CRISPR, which stands for “clustered regularly interspaced short palindromic repeats,” looks at the genetic sequences of viruses that are encoded in bacteria DNA. By doing so, the infected bacteria “remembers” the attacking virus so it can fight it or cut it up. A protein known as Cas-9 (short for “CRISPR-associated”) is responsible for cutting up the genetic material of the attacking viruses.
Researchers have now worked out how to extend that technology into the epigenome with a new tool called CRISPRoff. It essentially allows scientists to turn off any human gene without editing the genetic code. Not only that, but the gene is switched off for hundreds of generations to come.
This CRISPR technology could lead to untold epigenetic therapies because the epigenome plays a vital part in many diseases, from cancer to viral infection.
This means the future of medicine and how we treat disease could all be done on a cellular level.

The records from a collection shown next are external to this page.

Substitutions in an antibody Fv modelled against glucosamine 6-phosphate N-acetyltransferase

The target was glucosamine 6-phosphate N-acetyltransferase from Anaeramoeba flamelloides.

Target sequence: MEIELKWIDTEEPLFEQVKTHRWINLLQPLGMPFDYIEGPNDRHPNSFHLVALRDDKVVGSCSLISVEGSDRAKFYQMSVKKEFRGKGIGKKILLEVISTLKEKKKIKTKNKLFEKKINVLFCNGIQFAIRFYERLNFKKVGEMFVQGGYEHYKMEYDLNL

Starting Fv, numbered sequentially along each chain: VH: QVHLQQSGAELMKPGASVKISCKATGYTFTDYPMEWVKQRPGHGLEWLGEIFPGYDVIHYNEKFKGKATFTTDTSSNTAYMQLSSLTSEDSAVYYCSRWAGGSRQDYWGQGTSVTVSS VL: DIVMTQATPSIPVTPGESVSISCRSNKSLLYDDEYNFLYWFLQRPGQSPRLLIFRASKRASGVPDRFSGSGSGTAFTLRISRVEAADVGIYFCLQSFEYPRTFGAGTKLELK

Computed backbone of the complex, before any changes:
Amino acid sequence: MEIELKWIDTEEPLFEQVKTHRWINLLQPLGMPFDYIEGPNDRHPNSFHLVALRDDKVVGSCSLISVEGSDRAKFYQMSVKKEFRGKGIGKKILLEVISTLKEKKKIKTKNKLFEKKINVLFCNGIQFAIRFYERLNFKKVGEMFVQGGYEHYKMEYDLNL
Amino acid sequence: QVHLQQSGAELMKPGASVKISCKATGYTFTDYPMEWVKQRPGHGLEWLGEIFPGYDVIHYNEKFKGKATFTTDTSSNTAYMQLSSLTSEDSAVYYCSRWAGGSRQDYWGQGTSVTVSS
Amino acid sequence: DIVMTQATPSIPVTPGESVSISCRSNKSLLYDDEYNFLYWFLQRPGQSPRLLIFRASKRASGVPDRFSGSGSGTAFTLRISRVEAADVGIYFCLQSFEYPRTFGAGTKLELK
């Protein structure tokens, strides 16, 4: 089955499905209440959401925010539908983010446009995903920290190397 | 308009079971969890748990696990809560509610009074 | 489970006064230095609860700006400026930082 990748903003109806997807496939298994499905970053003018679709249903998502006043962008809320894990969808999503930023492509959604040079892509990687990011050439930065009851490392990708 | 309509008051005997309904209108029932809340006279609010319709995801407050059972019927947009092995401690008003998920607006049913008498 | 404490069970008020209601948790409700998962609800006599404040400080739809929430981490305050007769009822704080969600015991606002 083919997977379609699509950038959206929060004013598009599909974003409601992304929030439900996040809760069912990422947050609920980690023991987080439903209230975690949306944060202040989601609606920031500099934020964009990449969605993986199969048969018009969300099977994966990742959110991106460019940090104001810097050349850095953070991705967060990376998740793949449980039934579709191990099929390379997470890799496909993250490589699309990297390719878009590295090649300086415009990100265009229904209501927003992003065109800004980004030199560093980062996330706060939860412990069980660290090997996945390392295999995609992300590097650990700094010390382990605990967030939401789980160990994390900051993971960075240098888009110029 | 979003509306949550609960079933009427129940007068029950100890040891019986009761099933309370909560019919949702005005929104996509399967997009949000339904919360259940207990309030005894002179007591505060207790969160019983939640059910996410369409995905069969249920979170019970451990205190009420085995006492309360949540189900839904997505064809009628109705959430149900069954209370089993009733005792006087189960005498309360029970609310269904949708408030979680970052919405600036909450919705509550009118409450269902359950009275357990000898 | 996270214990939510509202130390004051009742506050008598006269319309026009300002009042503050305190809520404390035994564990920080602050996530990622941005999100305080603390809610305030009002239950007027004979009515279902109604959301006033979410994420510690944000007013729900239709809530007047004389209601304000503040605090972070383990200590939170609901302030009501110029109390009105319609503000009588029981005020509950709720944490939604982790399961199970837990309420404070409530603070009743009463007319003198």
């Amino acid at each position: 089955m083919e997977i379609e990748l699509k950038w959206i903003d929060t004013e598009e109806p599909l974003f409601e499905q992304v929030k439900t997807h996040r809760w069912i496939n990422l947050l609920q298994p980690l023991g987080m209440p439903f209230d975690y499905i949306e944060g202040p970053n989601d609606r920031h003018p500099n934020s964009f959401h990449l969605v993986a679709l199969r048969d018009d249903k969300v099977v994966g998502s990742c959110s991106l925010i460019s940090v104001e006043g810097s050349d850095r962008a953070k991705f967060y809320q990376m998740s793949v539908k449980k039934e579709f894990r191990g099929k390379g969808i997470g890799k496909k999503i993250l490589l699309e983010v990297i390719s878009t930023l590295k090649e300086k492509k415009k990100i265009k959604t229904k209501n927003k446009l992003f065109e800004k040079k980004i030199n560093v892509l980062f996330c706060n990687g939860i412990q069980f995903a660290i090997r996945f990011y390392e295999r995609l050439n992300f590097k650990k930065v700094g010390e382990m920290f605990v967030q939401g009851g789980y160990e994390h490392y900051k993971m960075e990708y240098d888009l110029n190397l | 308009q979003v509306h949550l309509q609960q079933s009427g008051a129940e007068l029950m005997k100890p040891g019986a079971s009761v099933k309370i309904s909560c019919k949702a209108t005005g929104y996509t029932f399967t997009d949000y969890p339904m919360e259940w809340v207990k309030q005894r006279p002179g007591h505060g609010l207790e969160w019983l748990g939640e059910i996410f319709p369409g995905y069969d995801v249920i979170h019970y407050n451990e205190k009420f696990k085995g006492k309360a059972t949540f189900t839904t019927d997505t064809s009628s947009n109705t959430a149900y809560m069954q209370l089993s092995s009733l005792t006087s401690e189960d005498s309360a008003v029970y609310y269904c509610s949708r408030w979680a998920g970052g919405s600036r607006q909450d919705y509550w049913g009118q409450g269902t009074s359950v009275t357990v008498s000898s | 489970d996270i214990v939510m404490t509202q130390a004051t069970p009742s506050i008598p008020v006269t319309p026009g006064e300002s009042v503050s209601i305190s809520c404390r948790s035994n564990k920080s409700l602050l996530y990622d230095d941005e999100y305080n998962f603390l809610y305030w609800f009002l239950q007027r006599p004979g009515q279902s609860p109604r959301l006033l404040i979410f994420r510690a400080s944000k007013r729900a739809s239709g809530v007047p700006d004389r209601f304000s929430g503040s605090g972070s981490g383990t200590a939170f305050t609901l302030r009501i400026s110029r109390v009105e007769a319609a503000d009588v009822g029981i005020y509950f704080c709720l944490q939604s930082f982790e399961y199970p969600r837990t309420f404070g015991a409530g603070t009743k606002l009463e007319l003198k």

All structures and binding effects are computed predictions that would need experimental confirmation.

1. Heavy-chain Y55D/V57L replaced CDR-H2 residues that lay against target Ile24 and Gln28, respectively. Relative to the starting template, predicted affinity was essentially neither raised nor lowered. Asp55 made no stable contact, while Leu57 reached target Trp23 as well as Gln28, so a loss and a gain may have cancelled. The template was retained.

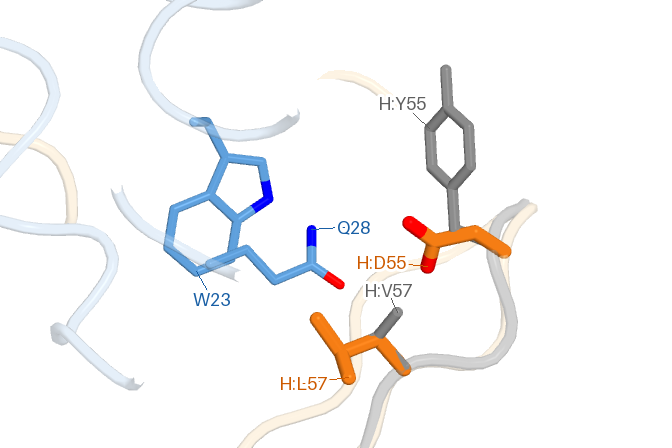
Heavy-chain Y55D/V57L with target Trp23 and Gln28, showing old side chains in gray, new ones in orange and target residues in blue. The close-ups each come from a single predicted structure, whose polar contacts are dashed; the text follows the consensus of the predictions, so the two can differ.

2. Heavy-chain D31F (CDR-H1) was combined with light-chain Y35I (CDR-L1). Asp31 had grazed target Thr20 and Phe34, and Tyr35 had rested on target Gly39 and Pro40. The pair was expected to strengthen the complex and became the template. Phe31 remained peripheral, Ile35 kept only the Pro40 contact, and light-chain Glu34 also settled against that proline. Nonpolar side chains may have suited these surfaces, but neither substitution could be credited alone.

Read the original publication of this study here: [Genome-wide programmable transcriptional memory by CRISPR-based epigenome editing]
Learn About How Gene-Editing CRISPR Technology is Rapidly Progressing With Epigenetics.

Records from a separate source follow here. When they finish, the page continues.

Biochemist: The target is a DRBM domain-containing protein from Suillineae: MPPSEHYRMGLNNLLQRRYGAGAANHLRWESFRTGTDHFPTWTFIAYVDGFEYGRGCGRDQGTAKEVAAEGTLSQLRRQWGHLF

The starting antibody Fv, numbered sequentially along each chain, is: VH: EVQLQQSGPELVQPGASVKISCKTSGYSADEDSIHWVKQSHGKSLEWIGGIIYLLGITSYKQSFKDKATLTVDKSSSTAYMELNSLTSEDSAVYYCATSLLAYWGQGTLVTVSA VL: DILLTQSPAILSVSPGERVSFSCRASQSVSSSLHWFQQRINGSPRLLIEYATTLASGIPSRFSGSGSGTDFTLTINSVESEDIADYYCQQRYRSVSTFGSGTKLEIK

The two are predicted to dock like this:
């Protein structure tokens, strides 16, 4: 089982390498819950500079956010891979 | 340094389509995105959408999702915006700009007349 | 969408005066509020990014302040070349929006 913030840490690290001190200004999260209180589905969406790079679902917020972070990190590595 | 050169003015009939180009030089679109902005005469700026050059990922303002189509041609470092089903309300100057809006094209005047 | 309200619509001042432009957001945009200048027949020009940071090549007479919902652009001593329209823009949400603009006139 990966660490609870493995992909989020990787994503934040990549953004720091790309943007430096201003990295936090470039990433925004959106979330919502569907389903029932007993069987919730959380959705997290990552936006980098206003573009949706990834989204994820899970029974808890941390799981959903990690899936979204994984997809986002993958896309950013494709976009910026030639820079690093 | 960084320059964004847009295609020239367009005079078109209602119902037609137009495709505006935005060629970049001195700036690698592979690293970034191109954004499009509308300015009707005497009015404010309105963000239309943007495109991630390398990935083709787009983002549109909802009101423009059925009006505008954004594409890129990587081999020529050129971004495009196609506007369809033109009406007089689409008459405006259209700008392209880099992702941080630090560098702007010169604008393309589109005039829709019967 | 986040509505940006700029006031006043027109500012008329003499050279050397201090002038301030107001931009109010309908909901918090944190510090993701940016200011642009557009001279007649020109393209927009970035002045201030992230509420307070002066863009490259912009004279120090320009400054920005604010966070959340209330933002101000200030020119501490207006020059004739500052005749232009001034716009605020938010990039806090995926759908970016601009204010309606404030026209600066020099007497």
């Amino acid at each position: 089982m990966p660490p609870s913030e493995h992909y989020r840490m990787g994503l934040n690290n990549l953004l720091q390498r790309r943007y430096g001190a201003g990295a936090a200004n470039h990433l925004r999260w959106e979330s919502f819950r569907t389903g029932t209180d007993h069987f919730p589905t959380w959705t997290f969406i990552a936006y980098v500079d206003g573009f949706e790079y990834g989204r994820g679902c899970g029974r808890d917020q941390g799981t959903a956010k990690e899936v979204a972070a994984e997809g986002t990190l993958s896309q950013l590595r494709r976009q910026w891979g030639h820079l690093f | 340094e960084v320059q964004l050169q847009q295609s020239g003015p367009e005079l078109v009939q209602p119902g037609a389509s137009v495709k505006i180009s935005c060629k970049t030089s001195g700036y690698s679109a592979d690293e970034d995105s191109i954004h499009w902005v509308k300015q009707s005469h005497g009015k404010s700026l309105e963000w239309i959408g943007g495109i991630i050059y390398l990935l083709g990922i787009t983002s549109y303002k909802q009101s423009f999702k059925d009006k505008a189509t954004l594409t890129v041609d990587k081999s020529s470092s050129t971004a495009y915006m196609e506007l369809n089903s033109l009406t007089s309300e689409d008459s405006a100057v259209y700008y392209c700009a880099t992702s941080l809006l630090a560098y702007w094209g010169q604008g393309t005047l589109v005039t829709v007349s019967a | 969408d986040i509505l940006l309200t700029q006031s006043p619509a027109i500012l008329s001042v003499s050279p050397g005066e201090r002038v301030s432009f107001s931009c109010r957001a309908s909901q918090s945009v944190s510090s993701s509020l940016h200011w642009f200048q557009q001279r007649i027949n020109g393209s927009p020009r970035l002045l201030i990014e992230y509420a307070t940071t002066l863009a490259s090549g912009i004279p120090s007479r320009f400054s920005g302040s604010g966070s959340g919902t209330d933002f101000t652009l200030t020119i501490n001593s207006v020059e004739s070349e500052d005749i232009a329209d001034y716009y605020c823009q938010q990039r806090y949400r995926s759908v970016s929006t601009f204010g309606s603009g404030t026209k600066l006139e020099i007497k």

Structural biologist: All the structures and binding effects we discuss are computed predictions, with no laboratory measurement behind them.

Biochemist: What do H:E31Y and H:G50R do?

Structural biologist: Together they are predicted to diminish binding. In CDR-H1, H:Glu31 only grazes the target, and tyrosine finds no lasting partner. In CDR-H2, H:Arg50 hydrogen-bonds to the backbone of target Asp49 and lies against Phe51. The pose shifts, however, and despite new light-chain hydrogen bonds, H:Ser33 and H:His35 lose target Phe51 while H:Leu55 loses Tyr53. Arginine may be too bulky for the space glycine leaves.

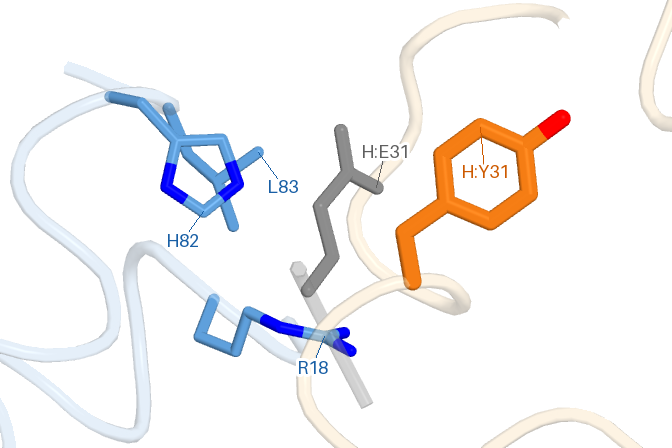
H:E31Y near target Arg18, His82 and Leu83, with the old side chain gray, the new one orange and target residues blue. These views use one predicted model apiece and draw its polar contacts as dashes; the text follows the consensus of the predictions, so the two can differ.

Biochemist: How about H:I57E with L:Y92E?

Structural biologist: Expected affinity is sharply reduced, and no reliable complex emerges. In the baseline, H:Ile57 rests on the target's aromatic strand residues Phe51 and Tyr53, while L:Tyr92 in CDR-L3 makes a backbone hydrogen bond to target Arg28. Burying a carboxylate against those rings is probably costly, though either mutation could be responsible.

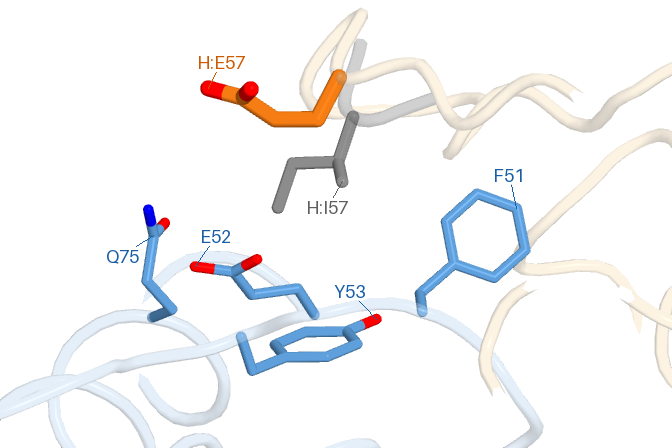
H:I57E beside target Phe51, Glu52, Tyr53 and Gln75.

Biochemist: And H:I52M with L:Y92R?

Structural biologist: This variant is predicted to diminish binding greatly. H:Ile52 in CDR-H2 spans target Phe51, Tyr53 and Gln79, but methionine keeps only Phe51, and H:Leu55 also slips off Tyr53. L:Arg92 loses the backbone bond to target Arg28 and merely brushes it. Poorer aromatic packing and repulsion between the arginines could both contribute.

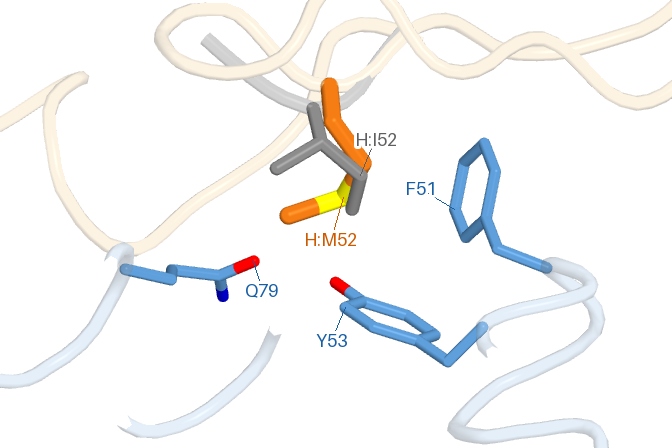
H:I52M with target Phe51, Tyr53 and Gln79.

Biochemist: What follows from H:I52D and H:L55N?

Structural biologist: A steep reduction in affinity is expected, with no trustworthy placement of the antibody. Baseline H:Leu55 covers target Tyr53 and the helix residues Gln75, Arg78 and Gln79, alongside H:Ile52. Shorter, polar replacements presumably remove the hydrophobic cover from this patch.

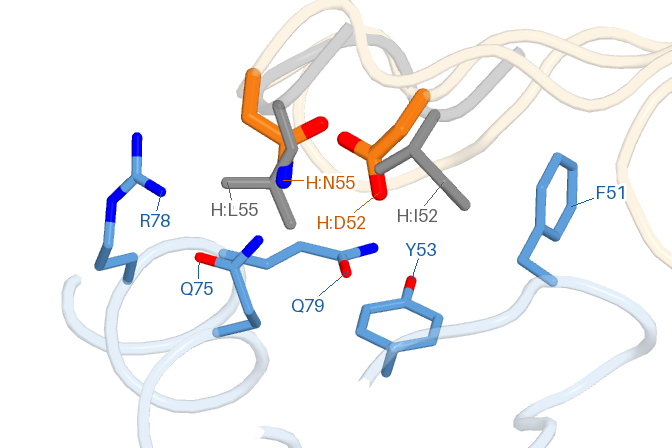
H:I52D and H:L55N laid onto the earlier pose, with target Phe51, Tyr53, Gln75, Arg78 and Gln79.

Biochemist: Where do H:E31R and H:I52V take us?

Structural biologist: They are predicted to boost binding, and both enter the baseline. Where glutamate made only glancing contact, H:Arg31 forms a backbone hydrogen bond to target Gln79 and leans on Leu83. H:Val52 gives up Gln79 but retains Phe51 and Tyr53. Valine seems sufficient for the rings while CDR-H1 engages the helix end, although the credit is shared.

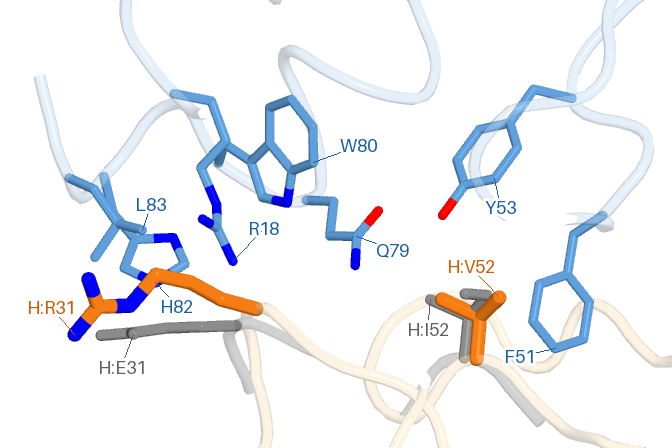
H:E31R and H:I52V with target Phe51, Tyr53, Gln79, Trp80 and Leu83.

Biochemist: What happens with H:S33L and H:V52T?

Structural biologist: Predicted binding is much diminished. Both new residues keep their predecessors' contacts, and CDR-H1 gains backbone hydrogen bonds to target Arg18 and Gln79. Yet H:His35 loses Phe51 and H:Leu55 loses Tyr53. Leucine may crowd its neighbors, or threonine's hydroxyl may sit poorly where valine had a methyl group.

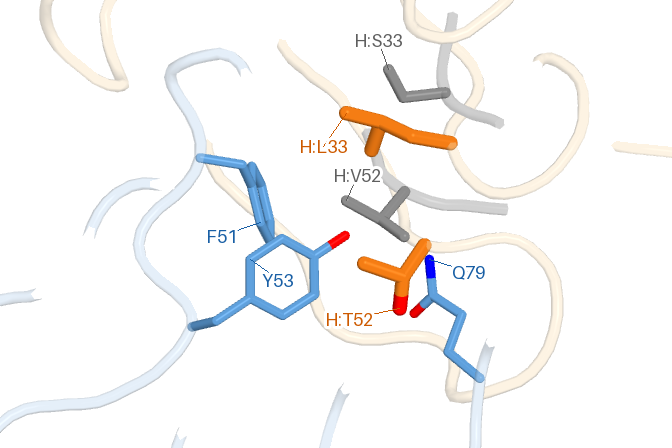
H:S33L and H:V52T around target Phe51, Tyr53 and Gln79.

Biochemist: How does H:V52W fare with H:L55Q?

Genome-wide programmable transcriptional memory by CRISPR-based epigenome editing
The new CRISPRoff technology can target any gene without editing it or damaging it. Instead of splicing DNA, it can use the enzyme to act on the epigenome. By targeting DNA methylation, scientists can control genes by silencing them or by using another tool called CRISPRon; they can reverse the process.
There have been concerns and predictions that the technology cannot be used on some 30 percent of human genes because they would be unresponsive. But the CRISPRoff technology shows results in all genes.
When the gene is silenced, it not only stays “off” in the treated cell, but it remains off in descendants’ cells as they divide and is predicted to do so for as many as 450 generations!
The findings suggest that the newly evolved CRISPR technology only needs to be given once for long-lasting effects. That means it could cure rare genetic disorders caused by the activity of a single damaged copy of a gene.
Takeaways:
- CRISPRoff is an excellent tool for controlling gene expression, which can be used for multiple genes at the same time without damaging any DNA.
- Silenced genes stay off in diseased cells, but also for as many as 450 generations of descendants.
- The therapeutic potential of the new CRISPR technology is exceptionally promising, though further research is needed.